Laura Nyro (New York Tendaberry, 1969) (stylized)

Laura Nyro’s “Save the Country” Calls Out from the Past

Laura Nyro, a witchy, queer, ethnic Russian Jew, died young, but her non-conformist anthem, "Save the Country", carries forth to these troubled times.

Lately I’ve been putting up signs along the freeway. Large pieces of cardboard, longer than I am tall, that were once boxes for bicycles or furniture, are flattened out, whitewashed, then lettered in black. I secure the signs inside chainlink overpasses, so that drivers and passengers may glance upward as they drive under the bridge and fix their eyes for a moment on a simple message: SAVE THE COUNTRY.

In June 1968, within hours of Bobby Kennedy’s assassination, Laura Nyro wrote an upbeat, gospel-tinged call for unity that recalls the quirky optimism of the American Songbook. Its exuberant melody and ecstatic chorus rouse the listener to action, but like the old-time spirituals it also evokes, “Save the Country” reveals a mournful irony below its anthemic verse.

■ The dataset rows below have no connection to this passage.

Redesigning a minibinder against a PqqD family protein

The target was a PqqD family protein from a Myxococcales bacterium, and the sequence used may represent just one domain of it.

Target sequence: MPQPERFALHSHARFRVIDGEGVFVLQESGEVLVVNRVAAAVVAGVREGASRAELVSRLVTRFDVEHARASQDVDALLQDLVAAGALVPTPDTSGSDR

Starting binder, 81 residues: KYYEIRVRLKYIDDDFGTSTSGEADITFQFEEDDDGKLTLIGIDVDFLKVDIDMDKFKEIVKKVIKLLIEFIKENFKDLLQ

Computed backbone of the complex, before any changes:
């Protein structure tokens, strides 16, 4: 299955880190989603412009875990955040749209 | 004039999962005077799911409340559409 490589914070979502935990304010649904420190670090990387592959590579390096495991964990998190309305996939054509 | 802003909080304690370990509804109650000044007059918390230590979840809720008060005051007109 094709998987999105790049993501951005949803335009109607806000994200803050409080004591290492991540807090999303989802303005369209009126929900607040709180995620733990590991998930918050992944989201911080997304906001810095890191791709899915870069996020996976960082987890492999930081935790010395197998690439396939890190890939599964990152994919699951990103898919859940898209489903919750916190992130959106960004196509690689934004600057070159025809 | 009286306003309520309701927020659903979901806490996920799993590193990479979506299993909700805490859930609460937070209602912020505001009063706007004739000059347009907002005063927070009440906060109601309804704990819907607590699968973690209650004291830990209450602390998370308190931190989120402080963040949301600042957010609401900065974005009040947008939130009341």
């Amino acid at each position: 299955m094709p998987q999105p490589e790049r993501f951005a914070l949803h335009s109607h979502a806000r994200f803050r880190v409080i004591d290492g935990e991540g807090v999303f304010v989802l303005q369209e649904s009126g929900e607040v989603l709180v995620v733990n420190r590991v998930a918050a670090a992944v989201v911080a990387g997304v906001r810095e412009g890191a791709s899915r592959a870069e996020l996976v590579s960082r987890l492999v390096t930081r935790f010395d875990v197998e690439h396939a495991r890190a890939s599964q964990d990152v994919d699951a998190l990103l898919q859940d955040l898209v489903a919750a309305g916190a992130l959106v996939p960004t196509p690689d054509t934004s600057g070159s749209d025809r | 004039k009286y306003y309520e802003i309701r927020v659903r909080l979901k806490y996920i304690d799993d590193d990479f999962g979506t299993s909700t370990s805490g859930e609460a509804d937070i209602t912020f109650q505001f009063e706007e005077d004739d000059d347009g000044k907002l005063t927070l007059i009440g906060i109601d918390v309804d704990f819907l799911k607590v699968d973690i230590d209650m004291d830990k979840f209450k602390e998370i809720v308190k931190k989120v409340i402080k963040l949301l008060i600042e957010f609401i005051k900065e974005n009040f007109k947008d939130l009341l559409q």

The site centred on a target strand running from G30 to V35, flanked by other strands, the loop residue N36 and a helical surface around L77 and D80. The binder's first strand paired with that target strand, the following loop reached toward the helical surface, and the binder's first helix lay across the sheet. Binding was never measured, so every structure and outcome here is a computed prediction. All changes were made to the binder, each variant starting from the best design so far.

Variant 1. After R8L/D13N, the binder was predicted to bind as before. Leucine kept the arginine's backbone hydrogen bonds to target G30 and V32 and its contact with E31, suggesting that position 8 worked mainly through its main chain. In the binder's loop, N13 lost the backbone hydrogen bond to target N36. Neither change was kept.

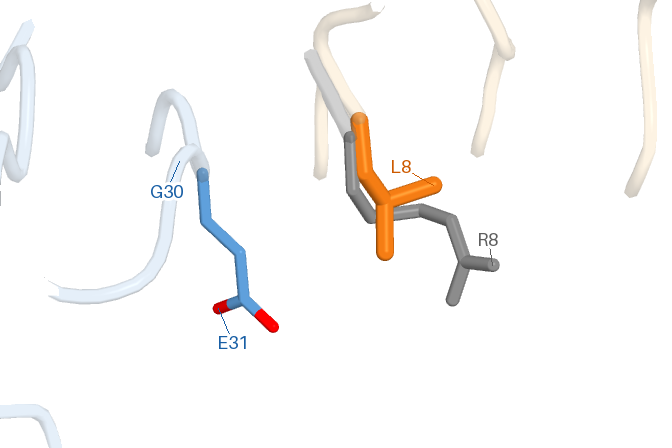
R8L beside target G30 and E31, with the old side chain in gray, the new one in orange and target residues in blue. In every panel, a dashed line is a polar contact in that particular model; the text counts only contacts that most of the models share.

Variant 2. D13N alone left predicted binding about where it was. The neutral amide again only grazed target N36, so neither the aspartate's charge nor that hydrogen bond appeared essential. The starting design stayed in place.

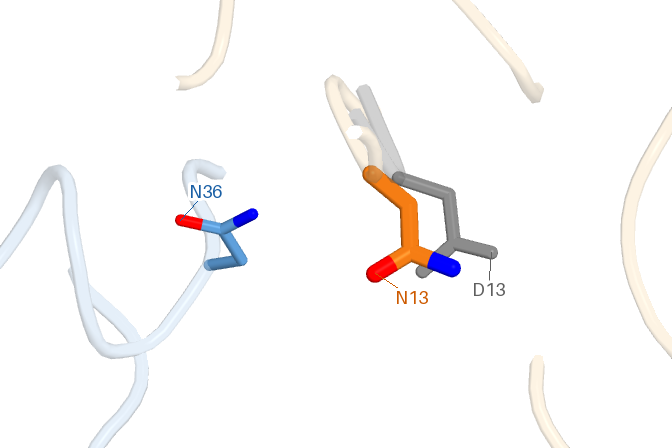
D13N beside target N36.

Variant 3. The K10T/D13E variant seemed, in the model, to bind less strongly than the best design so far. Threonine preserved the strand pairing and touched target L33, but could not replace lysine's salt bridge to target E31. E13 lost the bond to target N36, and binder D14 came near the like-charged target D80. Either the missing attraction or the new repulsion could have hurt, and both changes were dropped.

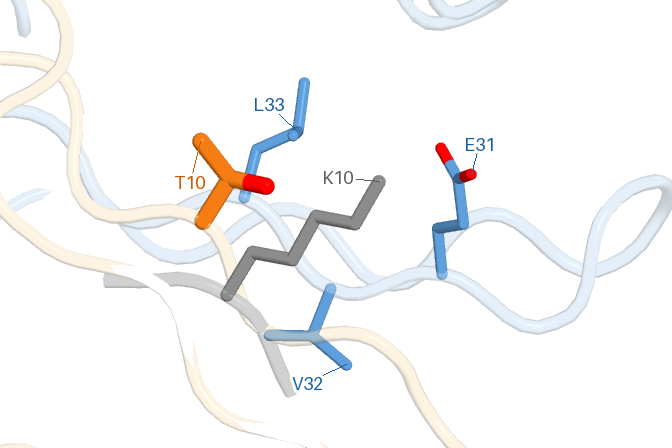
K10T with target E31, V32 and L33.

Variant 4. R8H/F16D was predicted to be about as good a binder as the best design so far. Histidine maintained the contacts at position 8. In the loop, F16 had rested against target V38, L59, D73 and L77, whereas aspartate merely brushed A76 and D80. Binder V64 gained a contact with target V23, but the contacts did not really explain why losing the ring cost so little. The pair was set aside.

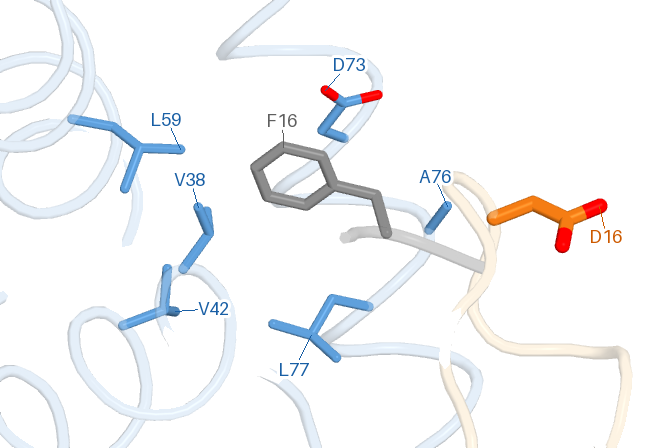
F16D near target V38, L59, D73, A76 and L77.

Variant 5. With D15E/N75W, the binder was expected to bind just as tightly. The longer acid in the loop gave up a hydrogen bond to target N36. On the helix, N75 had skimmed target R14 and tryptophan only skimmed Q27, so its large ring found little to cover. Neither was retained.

In the four-bar intro, Nyro’s piano ambles and syncopates through a simple D-major progression, carefree and unhurried. Her voice, both joyful and insistent, sounds a clarion call:

Come on people, come on children

Come on down to the glory river

Gonna wash you up and wash you down

The verse hews to the major pentatonic scale, lending it a comforting, familiar feel, but on the word “down” Nyro plays an unexpected C-major chord — a step down from the tonic — giving the lyrical baptism a twinge of blue. On the last line of the first stanza, Nyro decelerates as the melody descends, playing an emphatic, dedicated chord for each syllable:

Gonna lay. that. devil. down.

Picking up speed again, she returns to the verse and repeats her plea:

Come on, people, come on, children
There’s a king at the glory river
And the precious king, he loved the people to sing
Babes in the blinking sun sang ‘We Shall Overcome’

From the imagery of sun-washed innocents lifting their collective voice to an earnest appeal, in the third verse, to “keep the dream of the two young brothers”, the song is a hopeful counterpart to the darkly acerbic protests of Nyro’s contemporaries. But by June 1968 the king was gone, both brothers were gone, and the children were conscripted to war.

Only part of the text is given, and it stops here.